Ngcukayitobi goes on to poke holes in the application of the contentious ANC Step Aside policy, of which the implementation in the Eastern Cape he likens to animal farm. The letter details the case of Chris Hani Regional Chairperson, Lusanda Sizani and the inconsistent application of a policy that was meant to anchor the ANC’s renewal.
“The Provincial Integrity Commission (PIC) found that Cde Lusanda Sizani must be put on Step-Aside pending the finalisation of his court case. Post the outcomes of the PIC – I wrote to Comrade Sizani in line with standard practice in the EC that the recommendations of the PIC are not subject to review by the PEC but forthwith implemented after the PIC decision and reported to the PEC later for noting.”
Ngcukayitobi struggles to meet with national officials
Ngcukayitobi continues to request a meeting with national officials.
“I must hasten to indicate that the NEC deployees intervened that the matter must be submitted to the PEC meeting for discussions after the presentation by the PIC. This didn’t take into account, previous practices in the EC and further amplified by the outcomes of the National General Council Resolutions on ‘Strengthening Ethical Conduct through Step-Aside Provisions’. I advised the PEC against the decision, given the seriousness of the case, how in the previous the PEC handled similar cases but nonetheless, the Chairperson summed up contrary to the advice.”

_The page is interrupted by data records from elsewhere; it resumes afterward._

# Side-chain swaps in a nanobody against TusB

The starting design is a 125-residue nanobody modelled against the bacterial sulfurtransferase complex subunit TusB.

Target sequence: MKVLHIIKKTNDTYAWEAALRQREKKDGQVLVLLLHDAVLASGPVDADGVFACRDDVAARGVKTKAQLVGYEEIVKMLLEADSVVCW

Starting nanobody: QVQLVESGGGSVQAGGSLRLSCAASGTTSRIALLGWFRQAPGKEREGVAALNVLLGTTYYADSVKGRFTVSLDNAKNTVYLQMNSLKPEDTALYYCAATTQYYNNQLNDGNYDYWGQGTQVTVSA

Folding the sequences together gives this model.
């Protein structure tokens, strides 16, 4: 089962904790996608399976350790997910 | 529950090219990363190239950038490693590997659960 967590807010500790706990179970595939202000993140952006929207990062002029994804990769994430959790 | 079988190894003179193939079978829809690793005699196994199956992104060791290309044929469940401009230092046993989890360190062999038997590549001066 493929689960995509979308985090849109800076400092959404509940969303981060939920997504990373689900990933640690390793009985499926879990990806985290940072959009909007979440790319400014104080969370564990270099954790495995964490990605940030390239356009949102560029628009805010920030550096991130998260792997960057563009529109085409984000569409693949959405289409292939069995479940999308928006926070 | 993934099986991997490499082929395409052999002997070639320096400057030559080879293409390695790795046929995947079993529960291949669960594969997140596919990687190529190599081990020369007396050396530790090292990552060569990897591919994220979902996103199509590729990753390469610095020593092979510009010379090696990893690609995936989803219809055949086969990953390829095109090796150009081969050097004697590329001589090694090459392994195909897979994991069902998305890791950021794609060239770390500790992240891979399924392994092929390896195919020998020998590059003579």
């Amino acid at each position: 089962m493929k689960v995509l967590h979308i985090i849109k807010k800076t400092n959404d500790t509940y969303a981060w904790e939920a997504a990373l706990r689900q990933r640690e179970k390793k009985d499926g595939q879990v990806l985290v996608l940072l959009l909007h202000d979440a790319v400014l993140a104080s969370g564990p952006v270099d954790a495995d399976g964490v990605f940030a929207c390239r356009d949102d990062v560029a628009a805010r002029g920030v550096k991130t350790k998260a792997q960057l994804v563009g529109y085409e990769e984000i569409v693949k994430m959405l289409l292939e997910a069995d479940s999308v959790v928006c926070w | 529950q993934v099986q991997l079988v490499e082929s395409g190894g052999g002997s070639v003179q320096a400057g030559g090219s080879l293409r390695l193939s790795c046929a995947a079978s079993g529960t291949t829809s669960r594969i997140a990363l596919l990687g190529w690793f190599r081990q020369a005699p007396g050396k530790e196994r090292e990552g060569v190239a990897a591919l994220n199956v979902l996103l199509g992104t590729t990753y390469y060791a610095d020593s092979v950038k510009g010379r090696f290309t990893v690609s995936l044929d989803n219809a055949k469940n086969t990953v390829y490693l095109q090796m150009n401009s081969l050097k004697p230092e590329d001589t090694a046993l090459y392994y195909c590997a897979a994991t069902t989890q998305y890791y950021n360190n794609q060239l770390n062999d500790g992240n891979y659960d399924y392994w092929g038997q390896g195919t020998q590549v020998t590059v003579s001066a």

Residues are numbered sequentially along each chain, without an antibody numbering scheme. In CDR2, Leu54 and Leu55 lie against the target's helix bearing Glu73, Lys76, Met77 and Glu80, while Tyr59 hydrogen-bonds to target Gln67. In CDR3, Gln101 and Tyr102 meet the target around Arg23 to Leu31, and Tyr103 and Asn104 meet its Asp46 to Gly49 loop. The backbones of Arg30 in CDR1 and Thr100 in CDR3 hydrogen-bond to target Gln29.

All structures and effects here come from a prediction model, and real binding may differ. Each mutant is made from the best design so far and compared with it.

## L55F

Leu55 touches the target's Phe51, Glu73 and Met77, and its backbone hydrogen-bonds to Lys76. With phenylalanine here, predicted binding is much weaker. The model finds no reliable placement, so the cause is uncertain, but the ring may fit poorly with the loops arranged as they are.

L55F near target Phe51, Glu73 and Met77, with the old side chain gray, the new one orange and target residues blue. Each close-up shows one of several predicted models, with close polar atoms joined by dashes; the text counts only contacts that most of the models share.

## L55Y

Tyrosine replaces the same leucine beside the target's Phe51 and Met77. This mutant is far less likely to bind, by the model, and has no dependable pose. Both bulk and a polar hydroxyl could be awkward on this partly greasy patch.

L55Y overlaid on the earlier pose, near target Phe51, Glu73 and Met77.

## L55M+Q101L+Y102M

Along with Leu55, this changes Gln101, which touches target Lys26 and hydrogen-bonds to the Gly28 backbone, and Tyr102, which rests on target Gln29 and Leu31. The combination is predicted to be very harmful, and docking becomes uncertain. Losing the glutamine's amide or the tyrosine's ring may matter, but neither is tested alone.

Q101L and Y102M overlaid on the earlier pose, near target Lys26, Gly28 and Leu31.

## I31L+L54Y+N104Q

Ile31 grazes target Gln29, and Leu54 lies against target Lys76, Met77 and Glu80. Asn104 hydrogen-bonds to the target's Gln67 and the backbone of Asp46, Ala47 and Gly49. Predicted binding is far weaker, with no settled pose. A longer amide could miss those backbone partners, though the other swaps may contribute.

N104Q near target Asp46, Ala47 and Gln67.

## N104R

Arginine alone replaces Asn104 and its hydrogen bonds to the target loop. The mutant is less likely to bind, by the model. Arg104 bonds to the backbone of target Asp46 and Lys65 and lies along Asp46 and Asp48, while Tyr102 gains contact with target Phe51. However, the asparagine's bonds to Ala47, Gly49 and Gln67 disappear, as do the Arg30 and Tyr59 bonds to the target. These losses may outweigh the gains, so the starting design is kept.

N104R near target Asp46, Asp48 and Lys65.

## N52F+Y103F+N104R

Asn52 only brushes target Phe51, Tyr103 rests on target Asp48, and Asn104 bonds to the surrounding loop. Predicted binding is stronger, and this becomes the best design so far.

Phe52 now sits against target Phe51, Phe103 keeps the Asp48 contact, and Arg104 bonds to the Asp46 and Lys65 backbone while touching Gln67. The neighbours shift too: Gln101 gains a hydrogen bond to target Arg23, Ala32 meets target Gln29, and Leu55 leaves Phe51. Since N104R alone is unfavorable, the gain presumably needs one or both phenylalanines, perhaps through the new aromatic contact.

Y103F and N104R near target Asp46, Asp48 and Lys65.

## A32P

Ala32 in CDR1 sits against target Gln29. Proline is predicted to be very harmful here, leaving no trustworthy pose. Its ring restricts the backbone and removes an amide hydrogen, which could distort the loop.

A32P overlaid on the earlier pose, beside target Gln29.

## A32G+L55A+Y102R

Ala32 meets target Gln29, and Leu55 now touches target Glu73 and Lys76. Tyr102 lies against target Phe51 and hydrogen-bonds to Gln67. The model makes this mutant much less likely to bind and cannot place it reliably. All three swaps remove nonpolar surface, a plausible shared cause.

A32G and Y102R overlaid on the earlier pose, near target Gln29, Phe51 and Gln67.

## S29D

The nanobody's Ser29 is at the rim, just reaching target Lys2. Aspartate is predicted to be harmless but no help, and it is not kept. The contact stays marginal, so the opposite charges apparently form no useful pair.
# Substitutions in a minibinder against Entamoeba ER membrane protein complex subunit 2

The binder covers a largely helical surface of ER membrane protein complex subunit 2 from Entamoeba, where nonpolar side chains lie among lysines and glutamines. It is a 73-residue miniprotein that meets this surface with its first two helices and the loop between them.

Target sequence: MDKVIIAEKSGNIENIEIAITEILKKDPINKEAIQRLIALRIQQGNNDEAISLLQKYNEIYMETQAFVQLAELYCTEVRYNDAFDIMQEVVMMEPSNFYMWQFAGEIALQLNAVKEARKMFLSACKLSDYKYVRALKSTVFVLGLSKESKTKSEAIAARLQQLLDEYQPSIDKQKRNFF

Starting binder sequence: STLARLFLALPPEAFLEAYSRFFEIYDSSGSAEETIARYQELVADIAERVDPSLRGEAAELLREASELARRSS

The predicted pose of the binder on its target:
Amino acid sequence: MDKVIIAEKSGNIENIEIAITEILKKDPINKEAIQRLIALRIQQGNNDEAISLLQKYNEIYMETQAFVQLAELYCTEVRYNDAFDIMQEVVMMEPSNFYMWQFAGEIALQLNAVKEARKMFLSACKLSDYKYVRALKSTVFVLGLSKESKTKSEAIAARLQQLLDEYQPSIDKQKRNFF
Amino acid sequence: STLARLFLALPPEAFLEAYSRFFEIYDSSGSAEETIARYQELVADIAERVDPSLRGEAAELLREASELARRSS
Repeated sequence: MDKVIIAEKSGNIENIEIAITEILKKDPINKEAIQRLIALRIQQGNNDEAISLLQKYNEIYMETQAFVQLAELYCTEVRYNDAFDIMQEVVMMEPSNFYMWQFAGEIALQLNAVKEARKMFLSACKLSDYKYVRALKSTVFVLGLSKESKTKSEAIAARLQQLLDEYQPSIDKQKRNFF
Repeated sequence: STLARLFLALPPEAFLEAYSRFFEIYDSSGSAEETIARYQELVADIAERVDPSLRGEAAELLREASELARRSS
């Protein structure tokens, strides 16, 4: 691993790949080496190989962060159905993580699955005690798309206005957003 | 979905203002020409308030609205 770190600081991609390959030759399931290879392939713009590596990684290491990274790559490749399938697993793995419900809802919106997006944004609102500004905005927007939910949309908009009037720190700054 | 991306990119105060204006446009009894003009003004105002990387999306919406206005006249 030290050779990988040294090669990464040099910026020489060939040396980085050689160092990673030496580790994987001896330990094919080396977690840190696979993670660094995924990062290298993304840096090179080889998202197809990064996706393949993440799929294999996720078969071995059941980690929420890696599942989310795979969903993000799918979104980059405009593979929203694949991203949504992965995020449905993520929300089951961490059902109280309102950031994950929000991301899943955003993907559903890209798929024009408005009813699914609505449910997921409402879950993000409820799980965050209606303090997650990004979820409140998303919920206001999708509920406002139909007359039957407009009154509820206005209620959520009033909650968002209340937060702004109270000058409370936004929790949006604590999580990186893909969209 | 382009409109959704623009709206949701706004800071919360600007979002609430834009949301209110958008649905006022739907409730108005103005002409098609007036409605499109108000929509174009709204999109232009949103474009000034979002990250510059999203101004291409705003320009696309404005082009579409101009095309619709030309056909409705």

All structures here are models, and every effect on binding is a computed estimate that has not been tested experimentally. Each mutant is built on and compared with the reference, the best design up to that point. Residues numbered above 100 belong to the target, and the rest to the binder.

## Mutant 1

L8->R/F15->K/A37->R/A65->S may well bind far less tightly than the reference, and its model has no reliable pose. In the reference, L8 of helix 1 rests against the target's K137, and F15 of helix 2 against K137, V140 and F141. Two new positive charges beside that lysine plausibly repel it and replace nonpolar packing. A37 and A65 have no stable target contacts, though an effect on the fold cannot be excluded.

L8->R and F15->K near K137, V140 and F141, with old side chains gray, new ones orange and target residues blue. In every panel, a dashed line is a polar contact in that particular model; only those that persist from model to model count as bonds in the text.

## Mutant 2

What emerges from Ngcukayitobi’s letter is not a series of isolated administrative lapses, but a coherent pattern in which ANC processes are applied selectively, systems are vulnerable to manipulation, and interventions occur in ways that favour certain outcomes.
Ngcukayitobi warns that the ANC may face a state of paralysis
Similar disputes are surfacing across the country, including in Vhembe and Peter Mokaba in Limpopo, Alfred Nzo, Joe Gqabi and WB Rubusana in the Eastern Cape, and Ekurhuleni in Gauteng. The letter fell short of accusing the Secretary General of manipulating the ANC processes for his own self-serving ends.
Ngcukayitobi warns that if nothing is done by Ramaphosa and his ANC national top brass, the former liberation movement faces a state of paralysis. “This intervention is therefore sought in order to secure a smooth, transparent, credible and democratic organisational processes that are free from tendencies of manipulation, gate keeping, that are fair and inclusive and beyond reproach.
“The ANC NEC must guard the Eastern Cape jealously as a critical base for renewal and stability. Allowing systemic dysfunction and constitutional overreach to persist would constitute a strategic error of National consequence.”